The State Control Committee, chaired by MK Yoel Hasson (Kadima), was also slated to convene immediately after Rosh Hashana to discuss Gnessin’s statement.

“The prosecutor’s answer to the High Court of Justice is nothing less than scandalous,” Hasson said. “The conversions of thousands of soldiers are now in doubt. The state and the Chief Rabbinate must recognize all of the conversions that were carried out by the IDF. I intend to convene the committee for a special hearing in order to clarify the questions and to ensure the legitimacy of IDF conversions.”

Plesner, referring to the party behind pending legislation regarding conversions, called it “the moment of truth for Israel Beiteinu.”
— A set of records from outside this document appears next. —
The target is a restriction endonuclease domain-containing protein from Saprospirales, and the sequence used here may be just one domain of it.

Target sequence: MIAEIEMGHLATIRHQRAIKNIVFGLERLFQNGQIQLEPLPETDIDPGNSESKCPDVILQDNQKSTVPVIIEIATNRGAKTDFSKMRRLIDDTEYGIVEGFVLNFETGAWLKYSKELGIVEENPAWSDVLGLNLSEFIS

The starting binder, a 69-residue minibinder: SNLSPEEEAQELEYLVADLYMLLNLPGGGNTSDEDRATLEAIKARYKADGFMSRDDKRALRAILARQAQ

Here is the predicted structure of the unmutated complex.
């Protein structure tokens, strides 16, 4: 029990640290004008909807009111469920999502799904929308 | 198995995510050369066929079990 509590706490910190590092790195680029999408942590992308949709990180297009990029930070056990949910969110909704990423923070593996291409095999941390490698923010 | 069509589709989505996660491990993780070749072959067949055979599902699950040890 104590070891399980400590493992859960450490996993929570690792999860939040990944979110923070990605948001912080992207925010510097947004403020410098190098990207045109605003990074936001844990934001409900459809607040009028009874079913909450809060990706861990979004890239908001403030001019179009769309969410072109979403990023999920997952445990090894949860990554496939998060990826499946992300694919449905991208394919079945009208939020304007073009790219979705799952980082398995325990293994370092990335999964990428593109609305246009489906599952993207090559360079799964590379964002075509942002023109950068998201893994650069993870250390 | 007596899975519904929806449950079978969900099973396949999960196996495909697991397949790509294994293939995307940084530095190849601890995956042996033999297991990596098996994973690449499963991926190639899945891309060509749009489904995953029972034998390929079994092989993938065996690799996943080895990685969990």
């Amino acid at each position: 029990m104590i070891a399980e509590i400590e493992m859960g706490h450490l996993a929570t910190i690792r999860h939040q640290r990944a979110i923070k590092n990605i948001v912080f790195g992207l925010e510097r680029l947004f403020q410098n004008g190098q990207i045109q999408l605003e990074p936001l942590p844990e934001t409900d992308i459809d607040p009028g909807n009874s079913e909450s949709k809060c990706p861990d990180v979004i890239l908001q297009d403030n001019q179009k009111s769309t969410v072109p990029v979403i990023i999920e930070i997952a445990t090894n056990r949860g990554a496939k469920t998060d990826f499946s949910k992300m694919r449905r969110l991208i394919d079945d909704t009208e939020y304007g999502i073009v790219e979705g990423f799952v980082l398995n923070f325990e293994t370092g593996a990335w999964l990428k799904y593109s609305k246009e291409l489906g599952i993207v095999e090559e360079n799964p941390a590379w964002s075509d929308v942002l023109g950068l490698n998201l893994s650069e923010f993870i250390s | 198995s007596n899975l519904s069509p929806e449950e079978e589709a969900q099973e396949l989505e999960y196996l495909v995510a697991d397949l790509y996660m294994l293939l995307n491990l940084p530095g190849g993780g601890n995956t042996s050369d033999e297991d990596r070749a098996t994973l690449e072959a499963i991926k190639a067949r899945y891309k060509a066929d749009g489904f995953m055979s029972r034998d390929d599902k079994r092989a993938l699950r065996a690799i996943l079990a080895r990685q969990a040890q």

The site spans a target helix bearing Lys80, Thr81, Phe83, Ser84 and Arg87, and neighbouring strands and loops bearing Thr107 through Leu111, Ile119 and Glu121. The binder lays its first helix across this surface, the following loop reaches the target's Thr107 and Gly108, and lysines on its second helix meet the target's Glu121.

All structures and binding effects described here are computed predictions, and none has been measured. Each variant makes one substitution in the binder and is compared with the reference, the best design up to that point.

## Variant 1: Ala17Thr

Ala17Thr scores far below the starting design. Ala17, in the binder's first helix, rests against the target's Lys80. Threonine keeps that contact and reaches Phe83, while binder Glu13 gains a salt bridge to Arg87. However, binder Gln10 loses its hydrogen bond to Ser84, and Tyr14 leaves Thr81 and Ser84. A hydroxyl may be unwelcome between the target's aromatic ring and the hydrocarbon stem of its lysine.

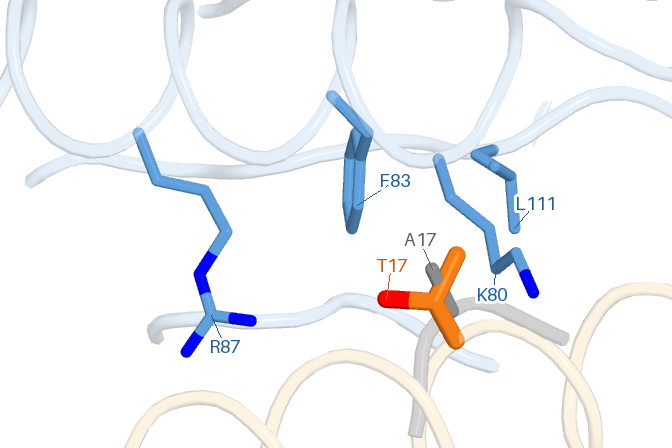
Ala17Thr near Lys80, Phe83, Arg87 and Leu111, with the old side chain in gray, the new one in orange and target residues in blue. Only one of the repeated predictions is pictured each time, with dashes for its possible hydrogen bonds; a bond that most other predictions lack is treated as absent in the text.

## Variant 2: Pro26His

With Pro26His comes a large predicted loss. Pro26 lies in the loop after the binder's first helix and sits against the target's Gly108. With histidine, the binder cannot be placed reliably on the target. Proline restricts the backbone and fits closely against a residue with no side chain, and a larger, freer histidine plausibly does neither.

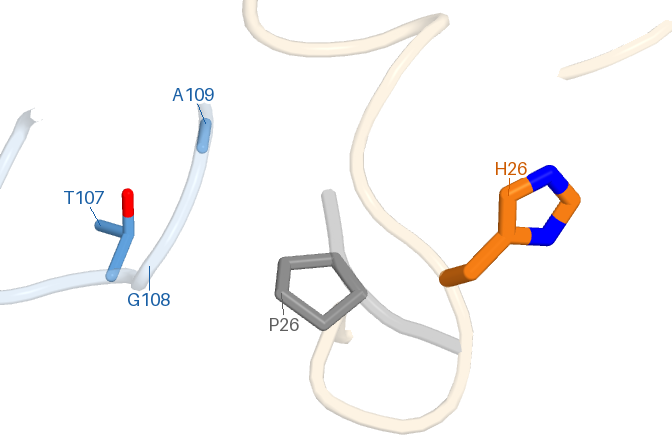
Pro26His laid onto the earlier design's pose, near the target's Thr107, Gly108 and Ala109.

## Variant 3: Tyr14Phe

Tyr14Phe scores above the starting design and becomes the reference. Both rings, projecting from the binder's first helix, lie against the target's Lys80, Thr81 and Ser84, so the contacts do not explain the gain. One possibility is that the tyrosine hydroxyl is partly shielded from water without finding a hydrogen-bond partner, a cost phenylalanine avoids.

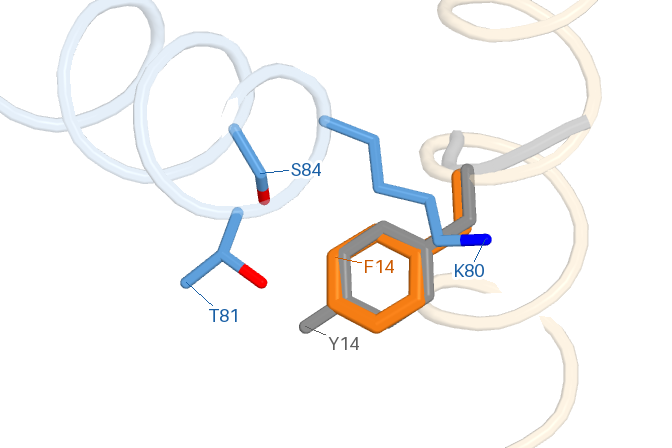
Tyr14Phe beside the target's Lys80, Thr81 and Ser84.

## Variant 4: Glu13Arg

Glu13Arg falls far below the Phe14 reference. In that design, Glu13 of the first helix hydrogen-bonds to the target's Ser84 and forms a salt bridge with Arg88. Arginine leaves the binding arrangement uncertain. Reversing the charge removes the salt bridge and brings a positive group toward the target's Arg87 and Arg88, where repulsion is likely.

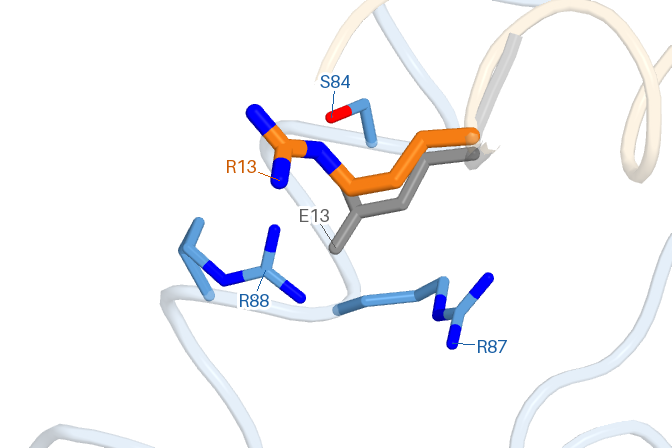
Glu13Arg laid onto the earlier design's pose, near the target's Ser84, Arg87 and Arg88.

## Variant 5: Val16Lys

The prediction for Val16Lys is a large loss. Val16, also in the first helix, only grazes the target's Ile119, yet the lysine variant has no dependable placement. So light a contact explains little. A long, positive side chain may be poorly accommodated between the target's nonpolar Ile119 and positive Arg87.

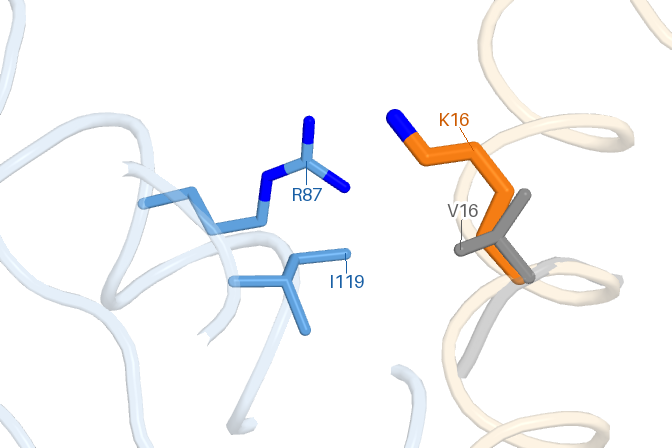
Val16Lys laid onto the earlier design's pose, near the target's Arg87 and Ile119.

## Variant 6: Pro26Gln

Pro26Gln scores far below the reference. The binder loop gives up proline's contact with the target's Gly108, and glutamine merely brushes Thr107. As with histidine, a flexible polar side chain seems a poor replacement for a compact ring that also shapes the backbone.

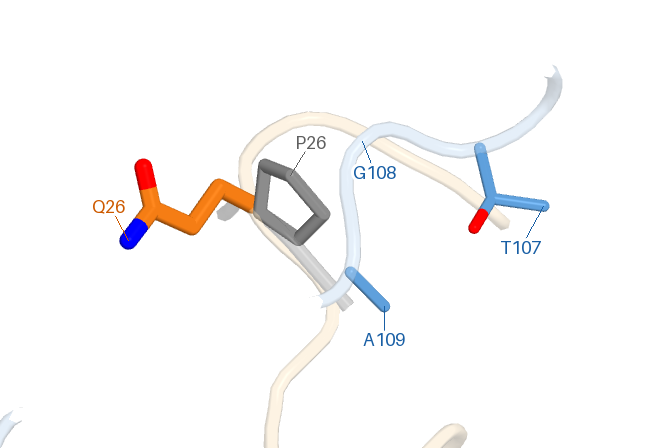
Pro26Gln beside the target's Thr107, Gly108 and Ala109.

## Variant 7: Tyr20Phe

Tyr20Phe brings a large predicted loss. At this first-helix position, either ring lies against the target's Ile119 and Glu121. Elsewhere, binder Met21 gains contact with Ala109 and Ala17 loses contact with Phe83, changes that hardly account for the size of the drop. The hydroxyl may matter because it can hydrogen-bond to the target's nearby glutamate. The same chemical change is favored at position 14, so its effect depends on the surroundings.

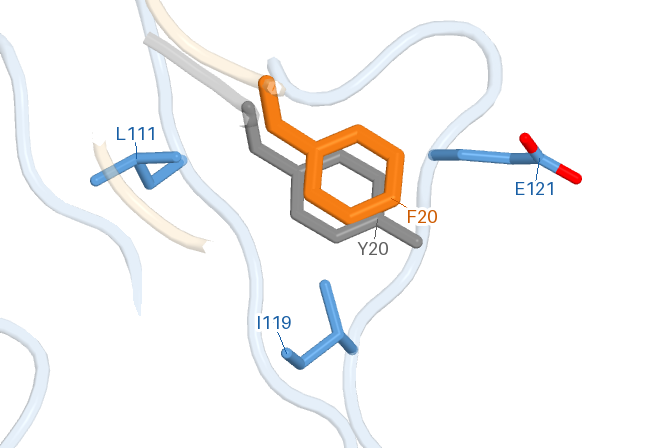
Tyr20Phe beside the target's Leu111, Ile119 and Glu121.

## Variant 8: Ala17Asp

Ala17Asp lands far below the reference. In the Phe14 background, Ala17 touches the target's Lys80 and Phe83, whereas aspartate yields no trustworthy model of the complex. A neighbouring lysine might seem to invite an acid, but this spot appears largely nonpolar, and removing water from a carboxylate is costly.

“We will all discover if their commitment to thousands of immigrant soldiers, who have linked their fates with that of the people of Israel, is canceled out due to non-Zionist political deals they cooked up with the haredi parties,” the lawmaker said.

But Israel Beiteinu MK David Rotem, who is spearheading the conversion legislation, as well as a bill on marriage laws, cast doubt on Gnessin’s reported statements, as well as on the intent of the Kadima MKs.
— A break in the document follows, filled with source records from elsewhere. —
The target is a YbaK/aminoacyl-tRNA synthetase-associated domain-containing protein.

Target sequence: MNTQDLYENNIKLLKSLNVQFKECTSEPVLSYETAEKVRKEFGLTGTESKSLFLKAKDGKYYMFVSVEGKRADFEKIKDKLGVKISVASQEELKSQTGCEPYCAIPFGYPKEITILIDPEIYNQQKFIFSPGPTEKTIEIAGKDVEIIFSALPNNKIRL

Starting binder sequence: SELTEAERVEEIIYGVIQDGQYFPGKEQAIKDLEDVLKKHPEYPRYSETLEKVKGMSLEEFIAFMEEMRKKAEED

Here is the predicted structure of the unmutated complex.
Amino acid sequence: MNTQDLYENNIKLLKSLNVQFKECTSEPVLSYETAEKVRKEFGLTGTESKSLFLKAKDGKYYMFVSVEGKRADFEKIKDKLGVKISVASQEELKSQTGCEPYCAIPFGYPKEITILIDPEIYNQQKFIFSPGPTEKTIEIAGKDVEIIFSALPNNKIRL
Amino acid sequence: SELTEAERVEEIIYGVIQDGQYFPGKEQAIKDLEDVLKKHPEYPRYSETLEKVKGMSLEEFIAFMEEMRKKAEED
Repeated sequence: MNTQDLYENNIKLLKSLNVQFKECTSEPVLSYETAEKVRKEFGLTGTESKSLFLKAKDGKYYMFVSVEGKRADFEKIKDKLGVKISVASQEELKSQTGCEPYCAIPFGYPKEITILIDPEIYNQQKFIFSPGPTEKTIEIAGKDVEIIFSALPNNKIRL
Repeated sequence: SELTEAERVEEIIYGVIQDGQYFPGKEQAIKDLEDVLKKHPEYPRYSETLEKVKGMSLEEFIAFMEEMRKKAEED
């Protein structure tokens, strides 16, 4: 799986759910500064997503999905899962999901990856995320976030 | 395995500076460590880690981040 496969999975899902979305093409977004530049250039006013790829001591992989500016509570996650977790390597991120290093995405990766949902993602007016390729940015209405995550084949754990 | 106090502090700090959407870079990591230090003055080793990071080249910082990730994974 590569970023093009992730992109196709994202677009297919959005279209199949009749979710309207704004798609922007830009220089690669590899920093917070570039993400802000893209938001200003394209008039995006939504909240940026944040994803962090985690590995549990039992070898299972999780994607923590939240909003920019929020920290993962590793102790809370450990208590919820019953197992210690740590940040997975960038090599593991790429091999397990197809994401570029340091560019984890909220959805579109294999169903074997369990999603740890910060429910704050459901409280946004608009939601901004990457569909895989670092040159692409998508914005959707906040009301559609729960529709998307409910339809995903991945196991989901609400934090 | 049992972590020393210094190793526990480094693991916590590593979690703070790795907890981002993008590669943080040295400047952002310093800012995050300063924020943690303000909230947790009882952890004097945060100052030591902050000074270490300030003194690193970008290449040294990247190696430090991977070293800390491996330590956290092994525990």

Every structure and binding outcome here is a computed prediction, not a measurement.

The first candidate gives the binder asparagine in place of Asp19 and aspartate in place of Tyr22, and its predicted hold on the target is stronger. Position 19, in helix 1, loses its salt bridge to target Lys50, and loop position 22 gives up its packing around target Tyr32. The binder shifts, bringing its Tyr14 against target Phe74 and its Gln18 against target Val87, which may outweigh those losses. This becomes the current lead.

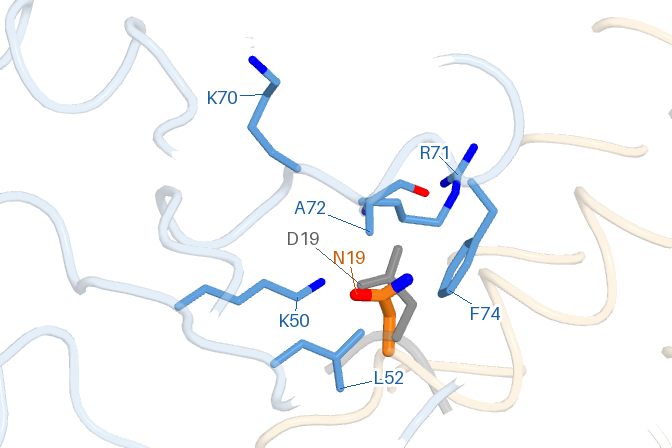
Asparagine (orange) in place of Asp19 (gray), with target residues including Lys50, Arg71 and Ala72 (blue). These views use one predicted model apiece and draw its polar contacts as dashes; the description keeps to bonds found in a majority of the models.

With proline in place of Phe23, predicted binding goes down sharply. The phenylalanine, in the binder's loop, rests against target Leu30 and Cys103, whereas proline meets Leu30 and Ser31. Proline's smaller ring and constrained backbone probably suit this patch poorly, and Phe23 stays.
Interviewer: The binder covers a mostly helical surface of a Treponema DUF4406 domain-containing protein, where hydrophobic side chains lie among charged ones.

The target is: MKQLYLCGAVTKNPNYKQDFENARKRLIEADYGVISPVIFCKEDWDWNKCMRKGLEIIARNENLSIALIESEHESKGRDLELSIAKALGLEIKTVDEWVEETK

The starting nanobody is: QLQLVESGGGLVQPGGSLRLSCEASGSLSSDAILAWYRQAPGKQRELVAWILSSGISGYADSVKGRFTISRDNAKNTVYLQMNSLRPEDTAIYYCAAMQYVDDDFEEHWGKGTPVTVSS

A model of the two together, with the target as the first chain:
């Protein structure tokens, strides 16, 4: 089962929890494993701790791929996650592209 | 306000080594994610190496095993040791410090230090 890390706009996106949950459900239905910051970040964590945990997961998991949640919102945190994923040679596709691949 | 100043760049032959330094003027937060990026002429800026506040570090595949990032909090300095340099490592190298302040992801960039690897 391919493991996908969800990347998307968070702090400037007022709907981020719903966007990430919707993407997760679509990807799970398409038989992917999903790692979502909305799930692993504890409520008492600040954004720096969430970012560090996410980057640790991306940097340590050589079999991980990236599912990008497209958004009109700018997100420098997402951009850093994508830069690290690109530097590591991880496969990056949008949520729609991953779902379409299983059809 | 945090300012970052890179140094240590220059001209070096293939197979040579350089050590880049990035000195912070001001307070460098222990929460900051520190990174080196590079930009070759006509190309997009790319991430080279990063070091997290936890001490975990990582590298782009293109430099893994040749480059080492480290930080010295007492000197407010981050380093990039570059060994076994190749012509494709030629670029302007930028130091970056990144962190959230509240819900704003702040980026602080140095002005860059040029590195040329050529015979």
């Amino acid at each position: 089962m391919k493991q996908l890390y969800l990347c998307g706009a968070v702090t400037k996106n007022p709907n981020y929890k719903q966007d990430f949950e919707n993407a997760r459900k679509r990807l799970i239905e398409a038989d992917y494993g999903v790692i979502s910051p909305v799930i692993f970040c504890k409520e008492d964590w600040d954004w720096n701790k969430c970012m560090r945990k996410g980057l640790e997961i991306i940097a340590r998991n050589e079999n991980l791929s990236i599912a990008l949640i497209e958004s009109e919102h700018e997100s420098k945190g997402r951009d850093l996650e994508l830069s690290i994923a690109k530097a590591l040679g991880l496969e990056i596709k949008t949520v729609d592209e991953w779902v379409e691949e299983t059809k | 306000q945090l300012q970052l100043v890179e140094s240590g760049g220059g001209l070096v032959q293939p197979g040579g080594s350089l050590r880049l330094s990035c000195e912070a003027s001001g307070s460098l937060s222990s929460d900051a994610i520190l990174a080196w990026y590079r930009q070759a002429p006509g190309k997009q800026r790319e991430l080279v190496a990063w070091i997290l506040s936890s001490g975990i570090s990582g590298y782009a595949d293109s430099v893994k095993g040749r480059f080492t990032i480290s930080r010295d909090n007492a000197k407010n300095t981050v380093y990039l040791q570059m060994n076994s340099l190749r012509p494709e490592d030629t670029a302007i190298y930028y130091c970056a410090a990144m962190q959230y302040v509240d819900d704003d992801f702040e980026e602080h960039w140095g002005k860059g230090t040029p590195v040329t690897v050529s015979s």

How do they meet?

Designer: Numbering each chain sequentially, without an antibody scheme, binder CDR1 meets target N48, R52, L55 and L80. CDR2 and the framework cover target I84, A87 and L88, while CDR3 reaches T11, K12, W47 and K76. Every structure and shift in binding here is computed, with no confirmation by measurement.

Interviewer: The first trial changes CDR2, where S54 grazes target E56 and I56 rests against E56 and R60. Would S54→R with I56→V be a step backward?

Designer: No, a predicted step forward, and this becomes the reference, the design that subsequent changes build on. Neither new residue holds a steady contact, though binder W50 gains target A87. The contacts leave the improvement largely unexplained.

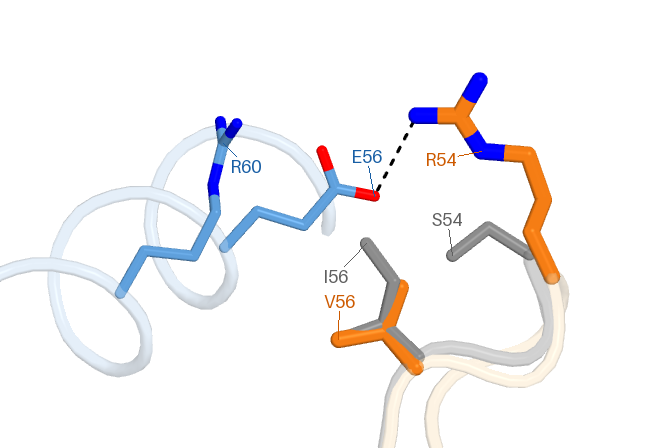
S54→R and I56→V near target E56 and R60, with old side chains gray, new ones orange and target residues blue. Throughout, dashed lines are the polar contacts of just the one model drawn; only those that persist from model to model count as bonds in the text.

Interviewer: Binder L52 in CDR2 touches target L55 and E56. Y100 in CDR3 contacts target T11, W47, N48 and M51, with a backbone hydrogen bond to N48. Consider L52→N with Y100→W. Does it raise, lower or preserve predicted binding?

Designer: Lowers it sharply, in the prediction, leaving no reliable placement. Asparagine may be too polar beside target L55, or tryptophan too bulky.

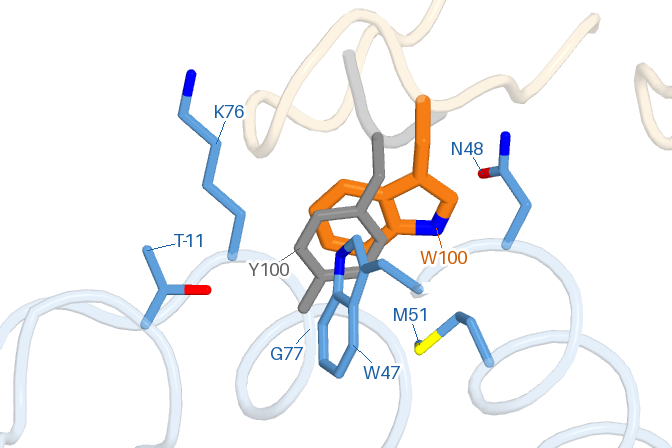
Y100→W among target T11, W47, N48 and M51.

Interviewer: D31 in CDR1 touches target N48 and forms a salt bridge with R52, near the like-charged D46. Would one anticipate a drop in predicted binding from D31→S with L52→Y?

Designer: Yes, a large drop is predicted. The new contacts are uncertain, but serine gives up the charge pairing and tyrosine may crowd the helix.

“I am not certain that what was published was [actually] said,” Rotem explained. “I know Yochi Gnessin, and she tries to be as lenient as possible regarding conversion. Israel Beiteinu has been trying to relax the laws for a long time so that the rabbi who converts can also later perform the convert’s marriage.”
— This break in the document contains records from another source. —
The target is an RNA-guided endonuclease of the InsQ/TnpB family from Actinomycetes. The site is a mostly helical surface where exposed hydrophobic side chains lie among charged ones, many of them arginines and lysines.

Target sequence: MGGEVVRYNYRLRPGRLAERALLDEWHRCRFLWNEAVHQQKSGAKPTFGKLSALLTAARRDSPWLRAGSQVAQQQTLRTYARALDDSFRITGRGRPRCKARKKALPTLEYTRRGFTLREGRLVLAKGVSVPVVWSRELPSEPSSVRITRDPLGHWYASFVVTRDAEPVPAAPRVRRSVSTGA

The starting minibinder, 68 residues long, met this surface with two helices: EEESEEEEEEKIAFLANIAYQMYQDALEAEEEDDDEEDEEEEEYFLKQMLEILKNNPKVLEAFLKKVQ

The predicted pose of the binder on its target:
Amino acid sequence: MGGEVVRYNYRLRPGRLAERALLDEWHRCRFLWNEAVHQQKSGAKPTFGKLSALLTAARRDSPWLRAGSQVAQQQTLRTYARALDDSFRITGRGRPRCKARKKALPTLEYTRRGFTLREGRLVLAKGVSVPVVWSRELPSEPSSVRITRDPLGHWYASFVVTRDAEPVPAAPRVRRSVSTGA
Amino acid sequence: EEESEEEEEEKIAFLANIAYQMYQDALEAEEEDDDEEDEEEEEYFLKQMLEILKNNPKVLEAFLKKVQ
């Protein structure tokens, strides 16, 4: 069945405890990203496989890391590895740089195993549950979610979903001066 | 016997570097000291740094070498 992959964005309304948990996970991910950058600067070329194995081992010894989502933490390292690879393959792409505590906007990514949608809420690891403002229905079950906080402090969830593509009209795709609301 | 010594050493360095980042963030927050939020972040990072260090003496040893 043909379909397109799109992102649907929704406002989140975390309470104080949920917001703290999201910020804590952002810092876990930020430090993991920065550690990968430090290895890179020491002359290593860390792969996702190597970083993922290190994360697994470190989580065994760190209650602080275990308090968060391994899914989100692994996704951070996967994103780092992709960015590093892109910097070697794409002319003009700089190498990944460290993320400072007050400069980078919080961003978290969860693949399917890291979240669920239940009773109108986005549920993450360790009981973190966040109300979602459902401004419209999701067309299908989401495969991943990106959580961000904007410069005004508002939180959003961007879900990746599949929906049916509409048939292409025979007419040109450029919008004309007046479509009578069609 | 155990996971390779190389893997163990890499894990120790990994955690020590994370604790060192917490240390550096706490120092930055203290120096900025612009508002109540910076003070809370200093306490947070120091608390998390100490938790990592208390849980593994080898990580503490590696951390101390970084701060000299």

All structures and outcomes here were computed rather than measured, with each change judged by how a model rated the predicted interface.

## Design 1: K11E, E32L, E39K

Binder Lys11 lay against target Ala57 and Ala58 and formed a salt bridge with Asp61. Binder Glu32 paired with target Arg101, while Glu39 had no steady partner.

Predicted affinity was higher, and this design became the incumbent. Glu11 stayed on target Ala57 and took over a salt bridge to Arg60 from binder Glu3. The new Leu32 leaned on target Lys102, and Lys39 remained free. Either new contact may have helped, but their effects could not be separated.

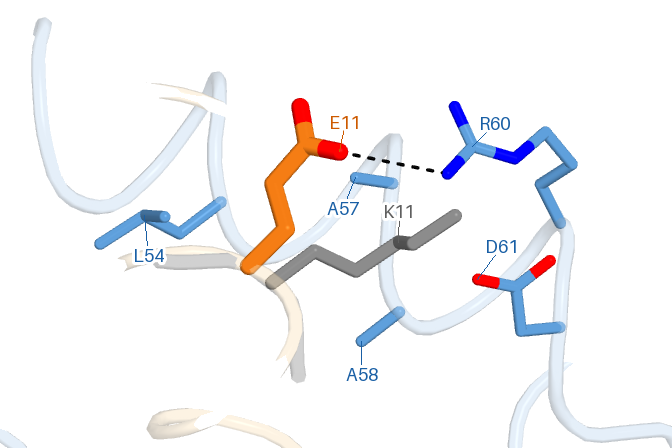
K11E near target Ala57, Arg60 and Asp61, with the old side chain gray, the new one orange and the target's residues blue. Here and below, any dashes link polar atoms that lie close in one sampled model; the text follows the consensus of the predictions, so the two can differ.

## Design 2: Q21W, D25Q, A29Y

Turning to the charges leveled by Plesner and Hasson, Rotem said they “gave in to the Reform and Conservative movements and voted against our bills,” and in so doing “abandoned the IDF soldiers and chose instead to curry favor with those two movements.”

“Israel Beiteinu’s conversion bill would ground the current system of IDF conversions in law, and also ensure that conversions will not be able to be canceled,” he said. “But Kadima, out of populist motives, attacked the bill. We, on the other hand, will [address] the problem, not through populism but by actually solving it.”

Plesner said Rotem’s bill would only strengthen the Chief Rabbinate. Legislation that could be advanced, he said, would oblige the rabbinate to recognize the special religious court established by the IDF.

The IDF has argued that it always acts with the agreement of the Chief Rabbinate, but Gnessin’s reported comments seem to indicate that the rabbinate has other ideas, and both inside and outside the Knesset, reactions poured in on Tuesday over her remarks.

Jewish Agency Chairman Natan Sharansky called her comments “negligent and irresponsible.”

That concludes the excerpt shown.